Smith then asked each of the students to make a pinch pot out of clay, to get a feel for its texture and heft. First they made a ball, then added a hole, then pinched it open with fingers positioned “like a hand puppet,” as Smith said.
She added that looking at handmade objects was a good way to learn about pottery. “The other day, I did a classic pottery move,” Smith said. “I filled a pot with water, and then I turned it over to look at the feet, and water went everywhere.”
Next, she taught the students the art of wedging: aligning the clay particles and preparing it for the wheel. All the clay the class used was made in the Creative Arts Workshop by claymakers there. The students learned spiral wedging, in which the right hand presses the clay into the table, compressing it, and the left hand pulls it back towards the potter.
Smith then performed a demonstration of how to make a basic cylindrical pot. She made it look easy, but the students soon realized, when they sat at their own wheels, that it was anything but. Soon, they were facing skirts (too much clay at the base of the pot), mushroom tops (too much clay at the top of the pot), and other problems.

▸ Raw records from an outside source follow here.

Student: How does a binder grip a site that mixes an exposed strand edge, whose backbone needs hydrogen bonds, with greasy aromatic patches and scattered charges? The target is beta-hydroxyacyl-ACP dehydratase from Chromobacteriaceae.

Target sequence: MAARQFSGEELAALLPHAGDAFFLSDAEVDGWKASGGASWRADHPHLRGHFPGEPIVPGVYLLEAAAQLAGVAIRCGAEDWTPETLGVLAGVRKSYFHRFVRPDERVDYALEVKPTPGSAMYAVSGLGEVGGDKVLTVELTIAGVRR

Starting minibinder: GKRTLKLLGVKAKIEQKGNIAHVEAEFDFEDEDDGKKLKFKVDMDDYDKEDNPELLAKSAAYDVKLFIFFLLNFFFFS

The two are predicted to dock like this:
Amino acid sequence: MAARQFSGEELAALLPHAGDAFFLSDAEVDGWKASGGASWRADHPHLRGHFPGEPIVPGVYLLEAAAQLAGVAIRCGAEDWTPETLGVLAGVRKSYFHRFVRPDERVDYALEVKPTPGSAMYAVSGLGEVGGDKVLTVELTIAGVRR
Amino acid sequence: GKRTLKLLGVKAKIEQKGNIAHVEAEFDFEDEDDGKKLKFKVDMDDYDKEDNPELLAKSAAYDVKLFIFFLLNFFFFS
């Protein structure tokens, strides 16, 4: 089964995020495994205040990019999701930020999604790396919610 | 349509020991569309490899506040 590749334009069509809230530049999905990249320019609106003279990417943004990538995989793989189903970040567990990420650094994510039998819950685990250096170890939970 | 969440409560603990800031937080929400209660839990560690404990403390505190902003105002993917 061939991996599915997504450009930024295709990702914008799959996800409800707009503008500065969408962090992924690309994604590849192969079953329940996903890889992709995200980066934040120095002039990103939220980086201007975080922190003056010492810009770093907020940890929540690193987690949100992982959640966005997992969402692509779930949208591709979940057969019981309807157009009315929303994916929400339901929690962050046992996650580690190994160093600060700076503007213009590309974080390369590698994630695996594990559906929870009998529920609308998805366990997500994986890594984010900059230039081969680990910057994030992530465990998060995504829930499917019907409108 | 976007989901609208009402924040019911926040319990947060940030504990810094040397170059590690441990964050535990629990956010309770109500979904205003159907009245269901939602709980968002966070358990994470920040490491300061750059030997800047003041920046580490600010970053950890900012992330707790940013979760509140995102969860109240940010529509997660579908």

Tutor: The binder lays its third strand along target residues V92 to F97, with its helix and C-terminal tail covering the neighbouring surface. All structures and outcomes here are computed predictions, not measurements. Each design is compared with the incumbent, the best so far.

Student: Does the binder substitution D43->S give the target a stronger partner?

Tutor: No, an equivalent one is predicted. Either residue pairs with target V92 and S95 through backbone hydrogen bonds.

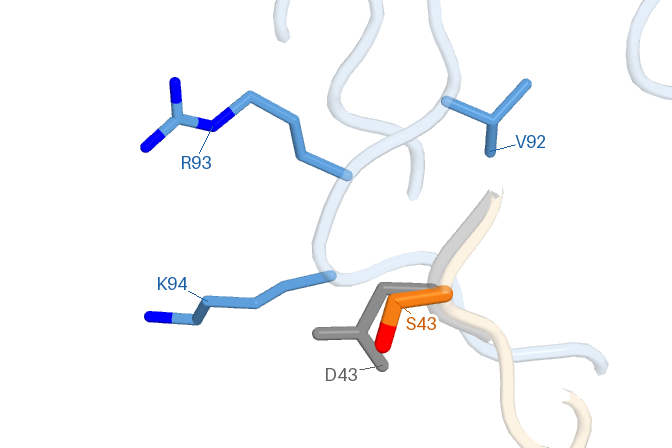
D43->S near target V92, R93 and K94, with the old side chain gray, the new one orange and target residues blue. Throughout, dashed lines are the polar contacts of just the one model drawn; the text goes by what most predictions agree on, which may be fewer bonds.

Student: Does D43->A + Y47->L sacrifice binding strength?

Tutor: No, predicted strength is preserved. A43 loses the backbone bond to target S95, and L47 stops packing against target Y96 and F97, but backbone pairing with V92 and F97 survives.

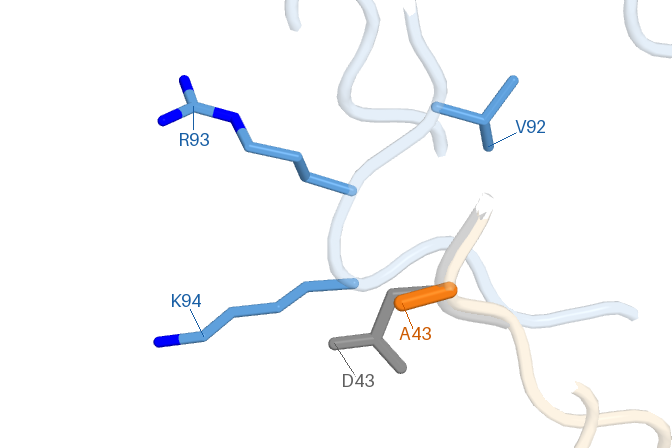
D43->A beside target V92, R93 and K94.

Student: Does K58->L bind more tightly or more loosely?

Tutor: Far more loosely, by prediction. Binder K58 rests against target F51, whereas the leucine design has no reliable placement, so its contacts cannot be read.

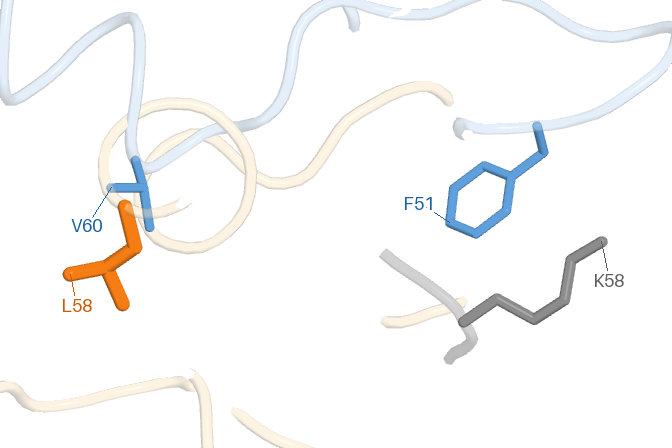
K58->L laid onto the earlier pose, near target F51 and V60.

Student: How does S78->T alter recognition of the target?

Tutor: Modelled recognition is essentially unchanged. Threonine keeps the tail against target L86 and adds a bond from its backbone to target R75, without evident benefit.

“I always feel like pottery is like when you see Bob Ross on TV, and he’s painting a pretty little picture,” Smith said. “And then you try it and it’s actually really hard.”
“It’s abstract,” joked Savitt, looking down at her lopsided first attempt at a pot.
Savitt had done pottery before, but not for roughly a decade, and never wheel pottery. “I thought I’d try it out. I needed a creative outlet,” she said. “It’s a good chance to laugh at mistakes.”
“I’ve been wanting to take this class for years,” said fellow beginner Niki Katsara. “I like how messy it is, how bad I am at it, how you only work with your haptic emotions and you don’t know how it’ll work out.”
Roland Coffey and Joseph DiMaggio had taken a pottery class with Smith before, and both decided to return for more practice. “Since this class is primarily about centering clay, I wanted an opportunity for more time at the wheel,” said Coffey.
“I work what feels like a really high pressure job, and while I’m here I can forget and just think about clay,” added DiMaggio. “There’s still so much to learn.”
Katy Wilson agreed that pottery could be therapeutic. “I decided to come because I feel I have a hard time switching off,” she said. Instead of scrolling endlessly through her phone, she wanted to do something productive. “I wanted to make an intentional effort to step outside and do something different,” she said.
“It’s kinda fun making mistakes and trying to solve them,” Wilson added.
Smith referenced the children’s cartoon The Magic Schoolbus, in which a character says to “make mistakes and get messy.” “That’s pottery in a nutshell,” she explained.
Wilson’s friend Hunter Sun accompanied her to the class. “I had no idea about this. I was signed up for this, but I’m rolling with the punches,” he said. “It’s different. It’s different to anything else creative you do. With drawing you can erase and restart, but what happened with this one” — he gestured to the lump of clay on his wheel — “It got lopsided and I’m just trying to work with it.”
“We’re not striving for perfection,” Smith told her students. “If you want perfection, you’d go to Crate and Barrel or something. It’s about the process.” Clay is a medium that encourages failure, because the wrong shape can be folded back into a block, and the potter can start again. It’s a learning process, and for the students at Creative Arts Workshop, learning was half the fun. Whether they came away from their first class with a bowl or a lump of clay, they had learned that the journey is worth more than the destination, and using your own two hands to create something new is its own reward.